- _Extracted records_
• • •
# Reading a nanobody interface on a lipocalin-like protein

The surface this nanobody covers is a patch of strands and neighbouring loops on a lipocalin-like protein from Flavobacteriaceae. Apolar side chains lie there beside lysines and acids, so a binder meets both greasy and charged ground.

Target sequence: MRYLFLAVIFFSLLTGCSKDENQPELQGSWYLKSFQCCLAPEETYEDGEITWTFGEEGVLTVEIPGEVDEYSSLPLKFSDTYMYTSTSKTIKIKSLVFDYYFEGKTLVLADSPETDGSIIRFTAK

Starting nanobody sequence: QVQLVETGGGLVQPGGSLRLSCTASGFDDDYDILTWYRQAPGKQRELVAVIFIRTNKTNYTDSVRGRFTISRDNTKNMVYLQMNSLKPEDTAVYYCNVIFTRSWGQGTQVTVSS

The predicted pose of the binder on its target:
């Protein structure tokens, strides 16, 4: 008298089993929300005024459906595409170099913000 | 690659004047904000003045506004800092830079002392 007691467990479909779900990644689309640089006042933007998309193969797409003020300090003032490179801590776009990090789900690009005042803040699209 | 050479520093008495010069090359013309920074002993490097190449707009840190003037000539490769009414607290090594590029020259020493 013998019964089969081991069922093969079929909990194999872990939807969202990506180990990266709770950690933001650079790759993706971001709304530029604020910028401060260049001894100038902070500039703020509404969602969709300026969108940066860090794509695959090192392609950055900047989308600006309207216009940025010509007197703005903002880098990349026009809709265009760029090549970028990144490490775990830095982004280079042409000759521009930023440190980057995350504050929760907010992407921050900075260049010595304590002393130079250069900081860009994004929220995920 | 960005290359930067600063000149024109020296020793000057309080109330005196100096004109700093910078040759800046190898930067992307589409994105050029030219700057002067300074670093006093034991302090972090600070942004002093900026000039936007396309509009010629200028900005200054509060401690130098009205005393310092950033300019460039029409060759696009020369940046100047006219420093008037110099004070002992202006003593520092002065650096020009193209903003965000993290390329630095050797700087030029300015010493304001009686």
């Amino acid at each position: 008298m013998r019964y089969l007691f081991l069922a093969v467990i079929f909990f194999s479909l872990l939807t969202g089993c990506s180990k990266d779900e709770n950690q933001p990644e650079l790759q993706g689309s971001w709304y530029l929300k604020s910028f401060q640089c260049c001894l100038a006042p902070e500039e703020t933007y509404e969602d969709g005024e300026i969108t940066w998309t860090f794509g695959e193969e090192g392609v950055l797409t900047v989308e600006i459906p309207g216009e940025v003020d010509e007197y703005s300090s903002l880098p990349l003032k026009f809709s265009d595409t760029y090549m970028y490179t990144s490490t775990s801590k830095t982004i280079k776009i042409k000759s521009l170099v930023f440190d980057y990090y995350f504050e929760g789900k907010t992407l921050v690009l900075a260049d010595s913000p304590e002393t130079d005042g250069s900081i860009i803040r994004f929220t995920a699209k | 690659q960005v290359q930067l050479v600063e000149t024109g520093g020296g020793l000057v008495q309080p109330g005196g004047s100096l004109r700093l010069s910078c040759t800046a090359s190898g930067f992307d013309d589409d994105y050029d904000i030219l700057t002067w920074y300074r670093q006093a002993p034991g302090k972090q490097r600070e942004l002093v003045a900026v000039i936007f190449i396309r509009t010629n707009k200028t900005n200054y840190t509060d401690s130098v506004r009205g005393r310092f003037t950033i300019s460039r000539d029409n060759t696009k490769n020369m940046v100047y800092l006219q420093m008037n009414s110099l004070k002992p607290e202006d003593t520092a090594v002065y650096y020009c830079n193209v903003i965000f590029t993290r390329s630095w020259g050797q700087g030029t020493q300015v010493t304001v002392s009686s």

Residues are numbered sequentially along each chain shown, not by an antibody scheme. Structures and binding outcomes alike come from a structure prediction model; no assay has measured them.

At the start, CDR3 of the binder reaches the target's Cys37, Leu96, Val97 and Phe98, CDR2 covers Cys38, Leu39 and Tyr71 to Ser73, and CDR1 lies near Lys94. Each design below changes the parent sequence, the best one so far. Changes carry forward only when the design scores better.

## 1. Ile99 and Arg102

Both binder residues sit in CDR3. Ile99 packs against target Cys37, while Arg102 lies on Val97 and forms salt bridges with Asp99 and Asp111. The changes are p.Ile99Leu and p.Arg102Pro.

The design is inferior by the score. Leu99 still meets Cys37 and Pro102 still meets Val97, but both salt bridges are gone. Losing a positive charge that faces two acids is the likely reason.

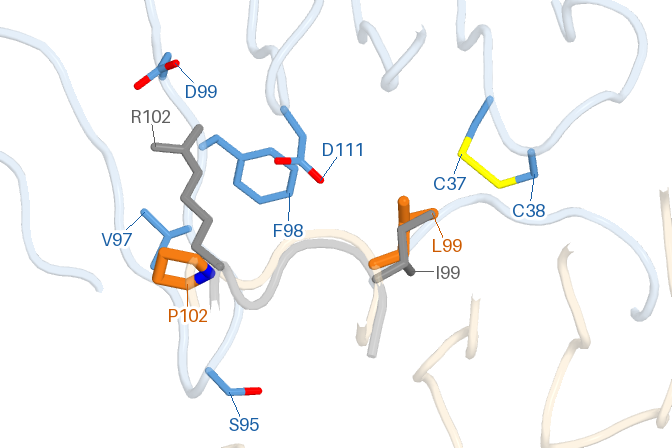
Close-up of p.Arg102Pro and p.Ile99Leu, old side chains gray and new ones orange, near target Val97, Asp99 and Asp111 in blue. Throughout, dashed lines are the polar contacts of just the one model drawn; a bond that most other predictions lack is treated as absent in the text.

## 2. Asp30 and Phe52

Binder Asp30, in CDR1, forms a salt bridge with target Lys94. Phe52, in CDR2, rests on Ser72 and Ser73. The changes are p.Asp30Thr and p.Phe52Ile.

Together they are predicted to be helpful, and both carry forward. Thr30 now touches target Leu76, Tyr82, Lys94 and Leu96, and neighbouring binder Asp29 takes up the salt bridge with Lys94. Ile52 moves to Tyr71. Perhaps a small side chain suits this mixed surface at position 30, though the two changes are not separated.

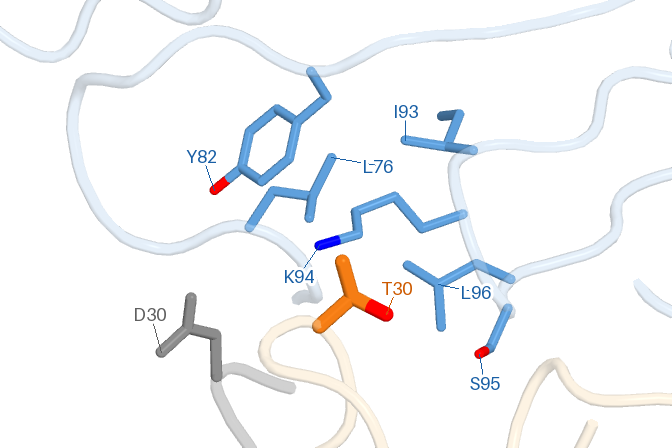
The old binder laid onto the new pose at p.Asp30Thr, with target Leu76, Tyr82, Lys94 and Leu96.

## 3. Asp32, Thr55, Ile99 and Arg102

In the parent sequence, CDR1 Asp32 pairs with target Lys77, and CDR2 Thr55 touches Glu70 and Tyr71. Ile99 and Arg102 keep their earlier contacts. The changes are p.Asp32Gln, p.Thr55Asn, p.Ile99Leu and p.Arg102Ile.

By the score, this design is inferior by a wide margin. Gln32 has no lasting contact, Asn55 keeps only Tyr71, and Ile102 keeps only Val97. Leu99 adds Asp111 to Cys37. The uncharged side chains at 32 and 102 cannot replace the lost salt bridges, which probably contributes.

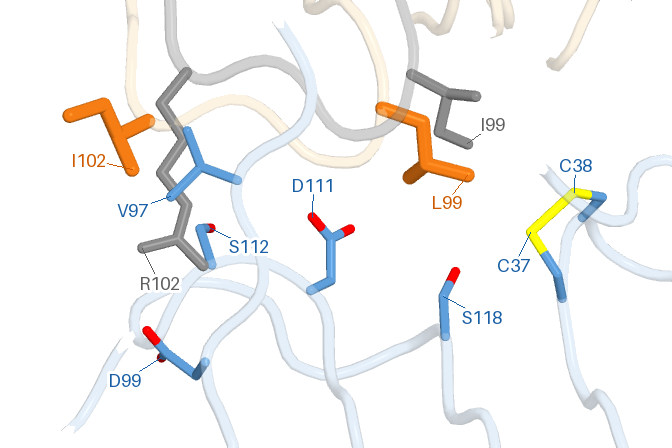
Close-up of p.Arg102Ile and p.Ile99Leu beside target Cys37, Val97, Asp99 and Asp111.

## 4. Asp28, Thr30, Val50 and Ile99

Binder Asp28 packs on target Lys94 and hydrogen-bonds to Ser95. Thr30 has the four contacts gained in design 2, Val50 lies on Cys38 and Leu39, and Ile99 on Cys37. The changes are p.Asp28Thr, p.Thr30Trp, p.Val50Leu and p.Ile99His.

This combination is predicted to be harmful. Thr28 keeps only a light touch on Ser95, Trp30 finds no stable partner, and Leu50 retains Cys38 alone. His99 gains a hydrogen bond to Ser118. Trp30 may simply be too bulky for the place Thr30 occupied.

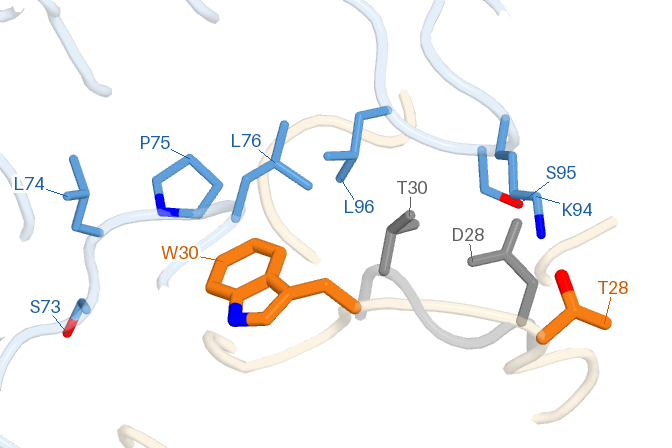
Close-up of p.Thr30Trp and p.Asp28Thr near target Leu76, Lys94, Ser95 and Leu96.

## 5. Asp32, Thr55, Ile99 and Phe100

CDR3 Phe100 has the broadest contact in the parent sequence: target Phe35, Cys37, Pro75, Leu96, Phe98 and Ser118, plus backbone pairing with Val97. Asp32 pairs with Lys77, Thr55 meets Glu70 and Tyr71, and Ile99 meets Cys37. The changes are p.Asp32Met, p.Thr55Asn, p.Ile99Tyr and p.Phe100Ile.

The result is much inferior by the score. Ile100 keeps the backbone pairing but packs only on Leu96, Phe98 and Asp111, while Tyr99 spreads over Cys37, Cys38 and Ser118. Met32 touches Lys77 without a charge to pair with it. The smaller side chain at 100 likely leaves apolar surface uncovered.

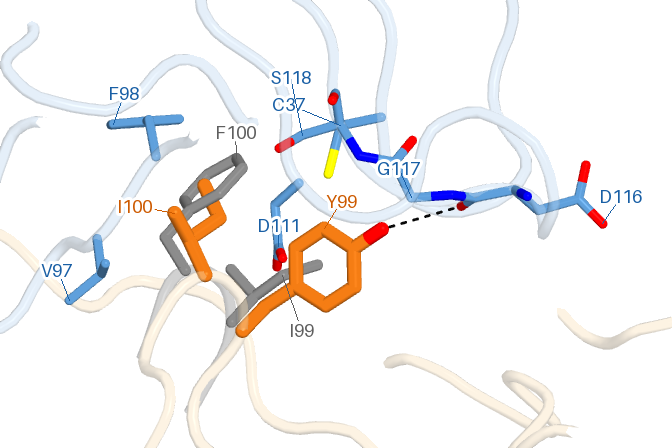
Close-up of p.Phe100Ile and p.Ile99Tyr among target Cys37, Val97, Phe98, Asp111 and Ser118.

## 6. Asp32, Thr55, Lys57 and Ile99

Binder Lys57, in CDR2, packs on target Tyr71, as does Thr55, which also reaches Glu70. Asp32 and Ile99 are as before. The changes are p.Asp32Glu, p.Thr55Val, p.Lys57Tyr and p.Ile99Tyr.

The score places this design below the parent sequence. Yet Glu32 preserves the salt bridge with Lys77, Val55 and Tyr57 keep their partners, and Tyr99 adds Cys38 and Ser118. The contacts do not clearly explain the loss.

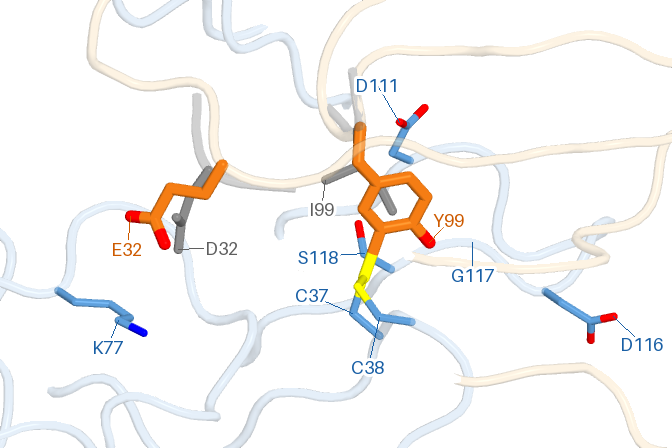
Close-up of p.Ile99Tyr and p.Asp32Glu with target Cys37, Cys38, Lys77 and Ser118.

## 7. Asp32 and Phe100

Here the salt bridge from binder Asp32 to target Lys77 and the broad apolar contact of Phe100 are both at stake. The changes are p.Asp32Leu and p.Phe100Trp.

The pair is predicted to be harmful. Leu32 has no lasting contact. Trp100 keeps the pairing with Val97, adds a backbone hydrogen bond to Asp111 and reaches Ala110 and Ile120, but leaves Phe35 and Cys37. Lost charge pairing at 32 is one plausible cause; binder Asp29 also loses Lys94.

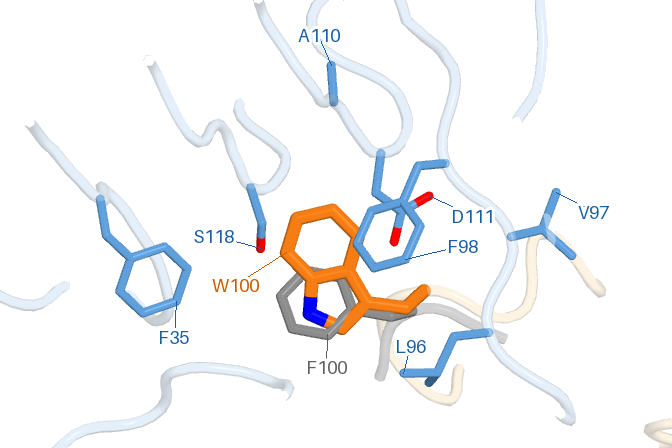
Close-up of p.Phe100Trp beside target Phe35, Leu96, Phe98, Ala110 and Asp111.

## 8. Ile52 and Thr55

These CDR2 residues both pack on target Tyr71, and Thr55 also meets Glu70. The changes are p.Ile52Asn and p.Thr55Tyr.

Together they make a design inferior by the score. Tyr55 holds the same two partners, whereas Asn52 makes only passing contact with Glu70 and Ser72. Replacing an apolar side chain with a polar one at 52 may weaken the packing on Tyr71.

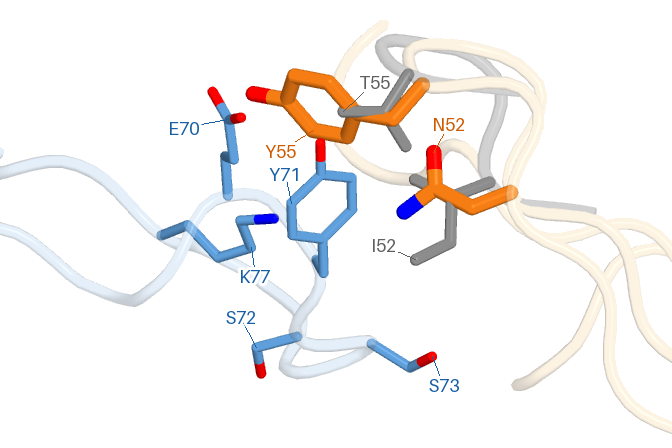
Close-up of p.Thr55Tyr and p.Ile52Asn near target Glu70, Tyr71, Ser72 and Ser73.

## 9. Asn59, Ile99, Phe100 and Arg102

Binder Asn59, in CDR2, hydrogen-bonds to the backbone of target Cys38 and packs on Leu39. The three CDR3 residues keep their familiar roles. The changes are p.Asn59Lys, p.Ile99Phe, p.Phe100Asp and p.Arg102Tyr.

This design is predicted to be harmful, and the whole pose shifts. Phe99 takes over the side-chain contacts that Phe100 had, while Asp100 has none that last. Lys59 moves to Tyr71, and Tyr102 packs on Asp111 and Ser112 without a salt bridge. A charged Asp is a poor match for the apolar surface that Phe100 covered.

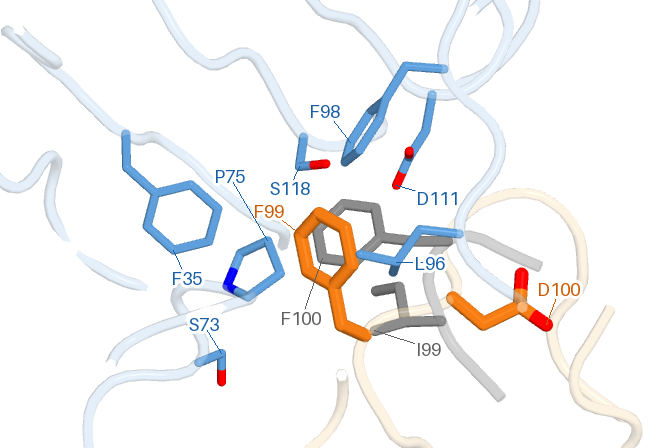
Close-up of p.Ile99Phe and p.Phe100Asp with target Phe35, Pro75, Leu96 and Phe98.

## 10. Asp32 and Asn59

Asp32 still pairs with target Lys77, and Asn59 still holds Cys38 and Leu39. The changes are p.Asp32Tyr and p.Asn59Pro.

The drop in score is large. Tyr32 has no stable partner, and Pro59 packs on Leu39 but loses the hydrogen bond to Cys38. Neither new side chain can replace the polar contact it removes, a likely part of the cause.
• • •
- _What this task involves_
Look through the records for the word "only". Every line that has it should be copied.

- _Answer_
At the start, CDR3 of the binder reaches the target's Cys37, Leu96, Val97 and Phe98, CDR2 covers Cys38, Leu39 and Tyr71 to Ser73, and CDR1 lies near Lys94. Each design below changes the parent sequence, the best one so far. Changes carry forward only when the design scores better.
By the score, this design is inferior by a wide margin. Gln32 has no lasting contact, Asn55 keeps only Tyr71, and Ile102 keeps only Val97. Leu99 adds Asp111 to Cys37. The uncharged side chains at 32 and 102 cannot replace the lost salt bridges, which probably contributes.
This combination is predicted to be harmful. Thr28 keeps only a light touch on Ser95, Trp30 finds no stable partner, and Leu50 retains Cys38 alone. His99 gains a hydrogen bond to Ser118. Trp30 may simply be too bulky for the place Thr30 occupied.
The result is much inferior by the score. Ile100 keeps the backbone pairing but packs only on Leu96, Phe98 and Asp111, while Tyr99 spreads over Cys37, Cys38 and Ser118. Met32 touches Lys77 without a charge to pair with it. The smaller side chain at 100 likely leaves apolar surface uncovered.
Together they make a design inferior by the score. Tyr55 holds the same two partners, whereas Asn52 makes only passing contact with Glu70 and Ser72. Replacing an apolar side chain with a polar one at 52 may weaken the packing on Tyr71.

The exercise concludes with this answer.